About the company
Geekhunter is hiring on behalf of our client, a global data & AI consulting company with strong presence in Europe, Asia, and the US.
We are looking for an experienced AI/ML Engineer to design, build, and deploy scalable AI solutions for business and enterprise use cases. This role combines hands-on engineering, technical consulting, cloud architecture, and client-facing collaboration to deliver impactful AI initiatives across Machine Learning, LLMs, and Generative AI.
Key Responsibilities
Solution Engineering
Design, implement, and deploy pragmatic AI solutions (Machine Learning, LLMs, Generative AI) tailored to client business needs.

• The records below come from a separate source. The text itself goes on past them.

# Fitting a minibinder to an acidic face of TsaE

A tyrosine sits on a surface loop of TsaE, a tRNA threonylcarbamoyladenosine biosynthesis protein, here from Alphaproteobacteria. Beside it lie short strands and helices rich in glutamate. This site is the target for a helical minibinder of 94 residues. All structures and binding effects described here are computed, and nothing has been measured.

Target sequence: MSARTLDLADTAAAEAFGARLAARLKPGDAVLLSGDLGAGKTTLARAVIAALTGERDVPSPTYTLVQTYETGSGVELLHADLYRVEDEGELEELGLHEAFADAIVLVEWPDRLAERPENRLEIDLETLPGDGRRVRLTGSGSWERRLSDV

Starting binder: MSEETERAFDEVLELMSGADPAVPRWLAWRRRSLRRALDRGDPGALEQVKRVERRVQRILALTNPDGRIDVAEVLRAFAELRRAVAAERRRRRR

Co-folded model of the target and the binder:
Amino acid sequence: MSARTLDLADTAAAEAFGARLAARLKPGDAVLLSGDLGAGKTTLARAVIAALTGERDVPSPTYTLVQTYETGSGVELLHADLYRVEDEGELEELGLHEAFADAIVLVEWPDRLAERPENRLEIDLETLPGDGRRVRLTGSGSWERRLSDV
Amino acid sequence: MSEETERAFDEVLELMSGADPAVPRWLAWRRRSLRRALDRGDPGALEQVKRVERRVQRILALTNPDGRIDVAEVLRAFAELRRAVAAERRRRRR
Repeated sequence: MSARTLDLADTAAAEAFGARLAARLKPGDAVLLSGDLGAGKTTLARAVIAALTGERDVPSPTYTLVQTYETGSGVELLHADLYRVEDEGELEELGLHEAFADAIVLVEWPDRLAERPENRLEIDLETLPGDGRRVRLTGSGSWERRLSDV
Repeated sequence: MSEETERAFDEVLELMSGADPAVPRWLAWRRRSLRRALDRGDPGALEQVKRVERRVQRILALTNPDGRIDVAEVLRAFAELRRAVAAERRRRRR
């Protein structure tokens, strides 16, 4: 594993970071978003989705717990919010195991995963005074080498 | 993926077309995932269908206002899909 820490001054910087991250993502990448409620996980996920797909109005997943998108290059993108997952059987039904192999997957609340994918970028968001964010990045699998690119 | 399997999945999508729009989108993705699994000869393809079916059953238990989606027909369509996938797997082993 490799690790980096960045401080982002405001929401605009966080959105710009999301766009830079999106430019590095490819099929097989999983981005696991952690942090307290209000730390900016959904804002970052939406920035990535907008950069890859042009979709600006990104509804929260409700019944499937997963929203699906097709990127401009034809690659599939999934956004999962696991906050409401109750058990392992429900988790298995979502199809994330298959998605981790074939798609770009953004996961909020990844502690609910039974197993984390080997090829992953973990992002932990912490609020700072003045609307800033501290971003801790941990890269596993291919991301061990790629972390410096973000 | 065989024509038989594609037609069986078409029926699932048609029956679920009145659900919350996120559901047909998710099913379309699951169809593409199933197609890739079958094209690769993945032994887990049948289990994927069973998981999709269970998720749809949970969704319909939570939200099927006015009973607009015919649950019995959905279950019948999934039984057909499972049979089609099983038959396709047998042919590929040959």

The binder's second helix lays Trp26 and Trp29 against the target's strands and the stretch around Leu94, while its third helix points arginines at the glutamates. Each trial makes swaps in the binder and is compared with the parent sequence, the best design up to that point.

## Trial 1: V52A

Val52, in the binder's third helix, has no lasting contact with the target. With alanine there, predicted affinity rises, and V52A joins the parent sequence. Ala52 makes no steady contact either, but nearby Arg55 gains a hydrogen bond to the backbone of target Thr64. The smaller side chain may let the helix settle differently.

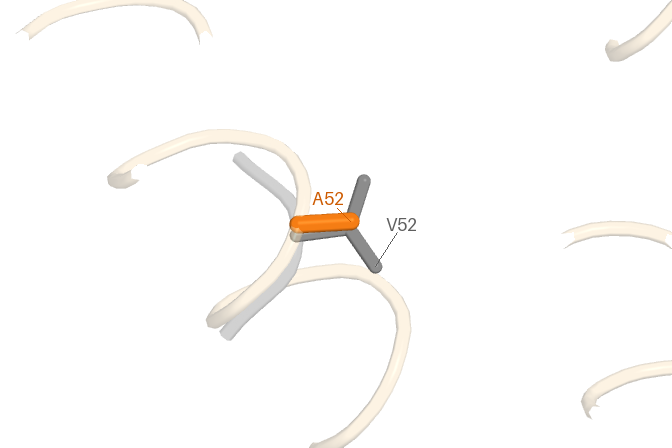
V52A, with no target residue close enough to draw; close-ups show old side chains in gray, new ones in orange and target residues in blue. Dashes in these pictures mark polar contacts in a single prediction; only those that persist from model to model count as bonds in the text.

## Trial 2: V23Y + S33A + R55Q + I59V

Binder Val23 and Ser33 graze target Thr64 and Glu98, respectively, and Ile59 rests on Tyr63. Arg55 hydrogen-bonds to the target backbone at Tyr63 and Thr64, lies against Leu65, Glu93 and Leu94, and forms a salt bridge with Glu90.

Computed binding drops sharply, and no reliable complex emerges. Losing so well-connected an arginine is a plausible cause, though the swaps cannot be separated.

Develop scalable and production-ready AI systems aligned with business objectives.
Technical Consulting
Act as a technical advisor to client stakeholders.
Translate business requirements into scalable technical architectures and AI solutions.
Guide clients on AI best practices, architecture decisions, and implementation strategies.
Prototyping & Production
Build and validate Proof of Concepts (PoCs).
Transition prototypes into secure, maintainable, and production-ready environments.
Ensure solution performance, scalability, and reliability.
Architecture & Infrastructure
Design robust AI infrastructure using cloud-native services such as AWS, Azure, or GCP.
Build and optimize modern data pipelines and AI deployment architectures.
Collaboration
Work closely with Data Scientists, Project Managers, and Strategy Consultants to ensure successful delivery of AI initiatives.
Support cross-functional collaboration throughout project execution.
Mentorship
Lead technical workstreams and mentor junior engineers.
Promote engineering best practices, coding standards, and MLOps principles.
Experience
Minimum 3 years of experience in Software Engineering, Data Science, or AI/ML development.
Core Programming
Strong proficiency in Python and SQL.
Experience with Java, C++, or Node.js is a plus.
AI/ML Frameworks
Hands-on experience with TensorFlow, PyTorch, or HuggingFace.
Generative AI
Experience working with LLMs, prompt engineering, fine-tuning, and vector embeddings.
Cloud Platforms
Proven experience deploying AI solutions on AWS, GCP, or Azure.
Tools & DevOps
Proficiency with Git, Docker, Kubernetes, and MLOps practices.
Understanding of CI/CD pipelines for machine learning deployment.
Data Engineering
Experience building and managing ETL/ELT pipelines.
Familiarity with SQL, NoSQL, and Graph database architectures.
Qualification & Soft Skills
Education
Communication
Fluent in English and the local regional language (German or French).
Strong ability to communicate complex technical concepts to non-technical stakeholders.
Mindset
Builder mindset with the agility to work in a fast-paced and client-facing consulting environment.
Consulting Experience
Previous experience in a consulting or professional services company is highly preferred.